Alguém que me escreveu no YouTube:
Se Cristo não reconhece as denominações, pode explicar aqui como é o correto então para se fazer?
Minha Resposta:
Essa é uma pergunta importante, porque a resposta precisa vir da Palavra de Deus e não da tradição religiosa acumulada ao longo dos séculos.
Quando lemos o Novo Testamento, não encontramos o Senhor Jesus instituindo denominações com nomes distintos, estruturas independentes, credos próprios e identidades separadas entre si. O que encontramos é algo muito mais simples e profundamente espiritual.
O Senhor Jesus disse: “edificarei a minha igreja” (Mateus 16:18). Repare: Ele não disse “minhas igrejas denominacionais”, mas “a minha igreja”. Essa igreja é o conjunto de todos os verdadeiros salvos, o Corpo de Cristo, conforme Efésios 1:22-23 e 1 Coríntios 12:13.
Na prática local, esses crentes se reuniam em assembleias locais, não em sistemas denominacionais concorrentes. Lemos expressões como:
“à igreja de Deus que está em Corinto” (1 Coríntios 1:2)
“às igrejas da Galácia” (Gálatas 1:2)
“à igreja dos tessalonicenses” (1 Tessalonicenses 1:1)
Observe que a identificação era geográfica e funcional, não sectária. Nunca encontramos “igreja batista de Éfeso”, “igreja pentecostal de Filipos”, “igreja presbiteriana de Antioquia”.
O problema das divisões já apareceu cedo, e Paulo repreendeu isso com firmeza:
“Porque, dizendo um: Eu sou de Paulo; e outro: Eu de Apolo; porventura não sois carnais?” (1 Coríntios 3:4)
E ainda:
“Está Cristo dividido?” (1 Coríntios 1:13)
Esse princípio continua válido. Sempre que homens criam rótulos que dividem os crentes em grupos identificados por nomes humanos, tradições particulares ou estruturas exclusivas, isso se distancia do modelo simples do Novo Testamento.
Então qual seria o correto?
O padrão bíblico parece envolver alguns princípios claros:
Reunir-se unicamente ao nome do Senhor Jesus
“Porque, onde estiverem dois ou três reunidos em meu nome, aí estou eu no meio deles.” (Mateus 18:20)
O centro não é um nome religioso, uma placa, um fundador humano ou uma organização, mas a pessoa do Senhor Jesus Cristo.

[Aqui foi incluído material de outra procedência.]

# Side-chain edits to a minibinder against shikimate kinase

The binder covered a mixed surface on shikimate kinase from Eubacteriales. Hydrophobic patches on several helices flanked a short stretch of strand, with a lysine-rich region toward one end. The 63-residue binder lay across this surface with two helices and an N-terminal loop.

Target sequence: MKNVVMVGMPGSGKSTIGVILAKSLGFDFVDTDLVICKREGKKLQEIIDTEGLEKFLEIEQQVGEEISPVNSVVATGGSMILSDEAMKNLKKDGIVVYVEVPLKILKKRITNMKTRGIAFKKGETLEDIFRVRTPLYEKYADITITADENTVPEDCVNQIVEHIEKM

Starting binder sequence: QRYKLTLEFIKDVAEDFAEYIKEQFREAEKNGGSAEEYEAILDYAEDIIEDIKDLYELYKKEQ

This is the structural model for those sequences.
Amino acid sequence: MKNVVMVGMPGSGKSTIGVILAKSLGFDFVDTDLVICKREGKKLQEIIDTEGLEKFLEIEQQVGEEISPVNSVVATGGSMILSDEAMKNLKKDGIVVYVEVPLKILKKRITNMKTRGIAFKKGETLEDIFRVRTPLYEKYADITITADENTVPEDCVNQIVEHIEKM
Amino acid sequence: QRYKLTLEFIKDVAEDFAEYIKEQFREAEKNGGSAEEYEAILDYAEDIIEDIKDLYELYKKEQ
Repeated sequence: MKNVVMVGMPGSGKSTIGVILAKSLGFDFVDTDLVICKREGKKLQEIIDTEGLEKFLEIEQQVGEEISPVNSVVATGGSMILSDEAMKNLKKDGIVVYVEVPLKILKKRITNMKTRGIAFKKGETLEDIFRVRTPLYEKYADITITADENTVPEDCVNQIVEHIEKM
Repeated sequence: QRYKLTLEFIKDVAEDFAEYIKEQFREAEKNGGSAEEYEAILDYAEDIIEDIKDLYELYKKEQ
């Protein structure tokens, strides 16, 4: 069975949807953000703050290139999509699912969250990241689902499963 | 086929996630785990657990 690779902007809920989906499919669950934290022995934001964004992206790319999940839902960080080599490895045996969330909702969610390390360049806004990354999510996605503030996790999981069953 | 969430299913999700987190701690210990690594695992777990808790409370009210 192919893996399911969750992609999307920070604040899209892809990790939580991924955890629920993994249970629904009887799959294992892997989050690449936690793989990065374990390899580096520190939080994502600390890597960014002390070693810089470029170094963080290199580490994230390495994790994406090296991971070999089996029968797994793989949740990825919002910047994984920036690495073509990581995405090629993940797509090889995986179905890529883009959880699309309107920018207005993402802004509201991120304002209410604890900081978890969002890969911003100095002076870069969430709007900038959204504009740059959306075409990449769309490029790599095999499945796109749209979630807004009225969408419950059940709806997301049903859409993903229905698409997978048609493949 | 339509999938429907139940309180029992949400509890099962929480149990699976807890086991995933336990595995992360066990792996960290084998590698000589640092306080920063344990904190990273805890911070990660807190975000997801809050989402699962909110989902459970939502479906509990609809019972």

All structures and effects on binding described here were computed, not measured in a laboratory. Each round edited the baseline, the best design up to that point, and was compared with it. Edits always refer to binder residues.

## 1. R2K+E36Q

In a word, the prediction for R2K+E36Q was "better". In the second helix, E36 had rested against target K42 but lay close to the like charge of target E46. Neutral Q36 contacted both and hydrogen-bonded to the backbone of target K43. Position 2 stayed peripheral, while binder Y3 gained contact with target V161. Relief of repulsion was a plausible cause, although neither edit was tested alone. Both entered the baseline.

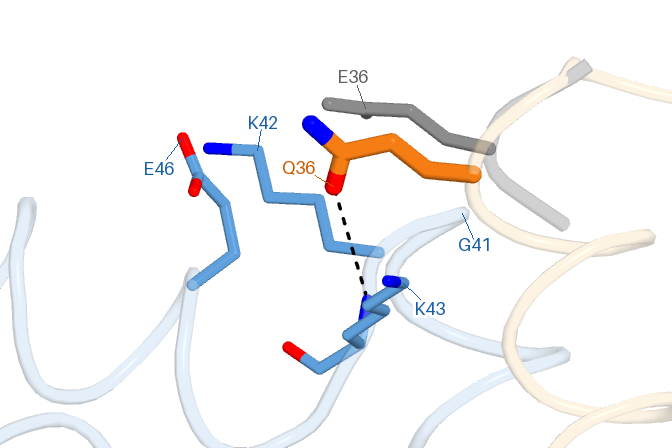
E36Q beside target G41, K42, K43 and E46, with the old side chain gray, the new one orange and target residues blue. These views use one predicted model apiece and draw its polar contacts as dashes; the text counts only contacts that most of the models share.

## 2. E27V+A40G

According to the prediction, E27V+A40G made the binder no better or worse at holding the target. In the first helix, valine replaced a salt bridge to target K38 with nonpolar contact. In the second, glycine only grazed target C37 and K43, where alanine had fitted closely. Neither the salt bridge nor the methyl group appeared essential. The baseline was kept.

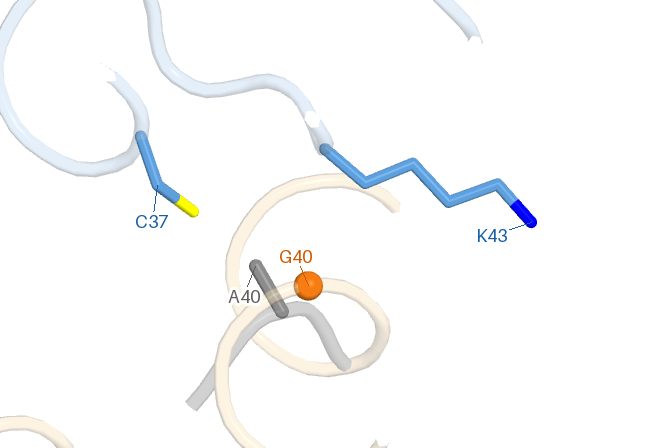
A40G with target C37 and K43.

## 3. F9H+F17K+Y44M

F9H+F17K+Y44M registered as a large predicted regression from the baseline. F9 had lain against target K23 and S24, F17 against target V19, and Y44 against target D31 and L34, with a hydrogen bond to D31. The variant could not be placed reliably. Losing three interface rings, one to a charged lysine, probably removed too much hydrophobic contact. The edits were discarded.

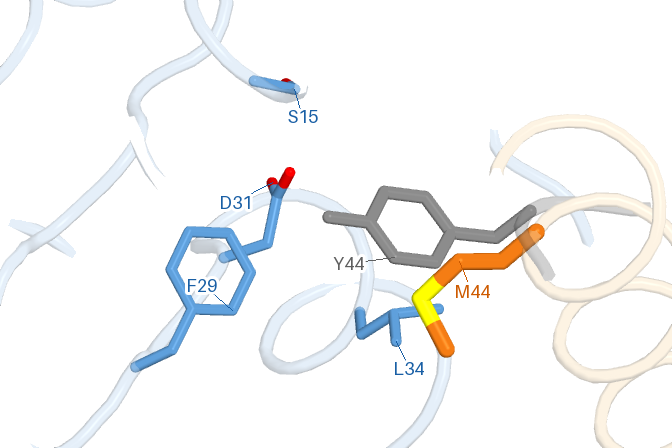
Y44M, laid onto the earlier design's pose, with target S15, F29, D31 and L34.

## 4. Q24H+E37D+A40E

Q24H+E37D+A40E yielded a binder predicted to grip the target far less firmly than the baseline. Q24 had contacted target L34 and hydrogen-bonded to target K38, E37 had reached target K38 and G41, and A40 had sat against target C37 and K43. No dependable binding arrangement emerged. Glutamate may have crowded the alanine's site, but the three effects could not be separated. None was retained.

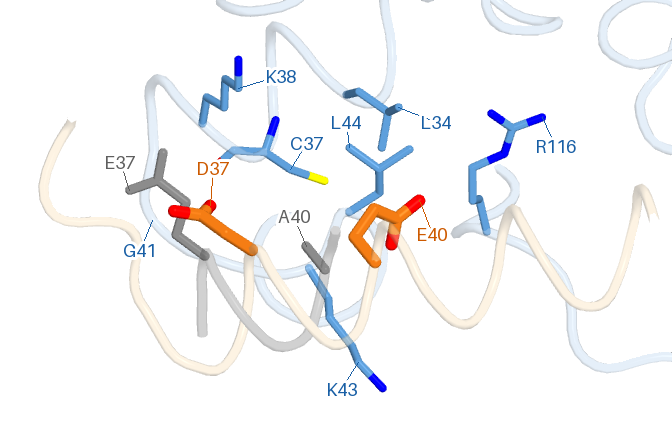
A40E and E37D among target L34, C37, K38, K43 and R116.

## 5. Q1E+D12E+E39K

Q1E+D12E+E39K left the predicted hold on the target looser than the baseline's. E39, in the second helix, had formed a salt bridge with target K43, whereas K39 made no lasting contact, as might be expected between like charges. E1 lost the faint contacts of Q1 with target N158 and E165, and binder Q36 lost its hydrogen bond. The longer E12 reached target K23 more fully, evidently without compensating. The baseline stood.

Reconhecer a autoridade exclusiva das Escrituras
“toda a Escritura é divinamente inspirada” (2 Timóteo 3:16)
A regra da reunião cristã não deve ser tradição denominacional, estatuto humano ou costume herdado, mas a Palavra de Deus.
Reconhecer a unidade de todos os verdadeiros crentes
“Há um só corpo” (Efésios 4:4)
Todo salvo genuíno pertence ao Corpo de Cristo, independentemente do histórico religioso de onde veio.
Praticar a comunhão, oração, doutrina e partir do pão
Atos 2:42 mostra a vida prática da assembleia:
“E perseveravam na doutrina dos apóstolos, e na comunhão, e no partir do pão, e nas orações.”
Esse é o modelo apresentado.
Reconhecer liderança espiritual bíblica, não clericalismo hierárquico
No Novo Testamento encontramos presbíteros/anciãos e diáconos servindo localmente (1 Timóteo 3; Tito 1), mas não um sistema piramidal centralizado dominando assembleias.
Agora, uma observação importante: sair simplesmente de uma denominação não resolve automaticamente nada. O alvo não é apenas abandonar um sistema, mas voltar ao padrão bíblico com sinceridade, humildade e submissão ao Senhor.
Porque alguém pode deixar uma denominação e criar outra com outro nome apenas.
A pergunta essencial não é: “Qual grupo parece mais certo?”
Mas:
“O que as Escrituras ensinam?”
O foco deve ser Cristo, Sua Palavra, Sua autoridade e a simplicidade da comunhão cristã conforme o Novo Testamento.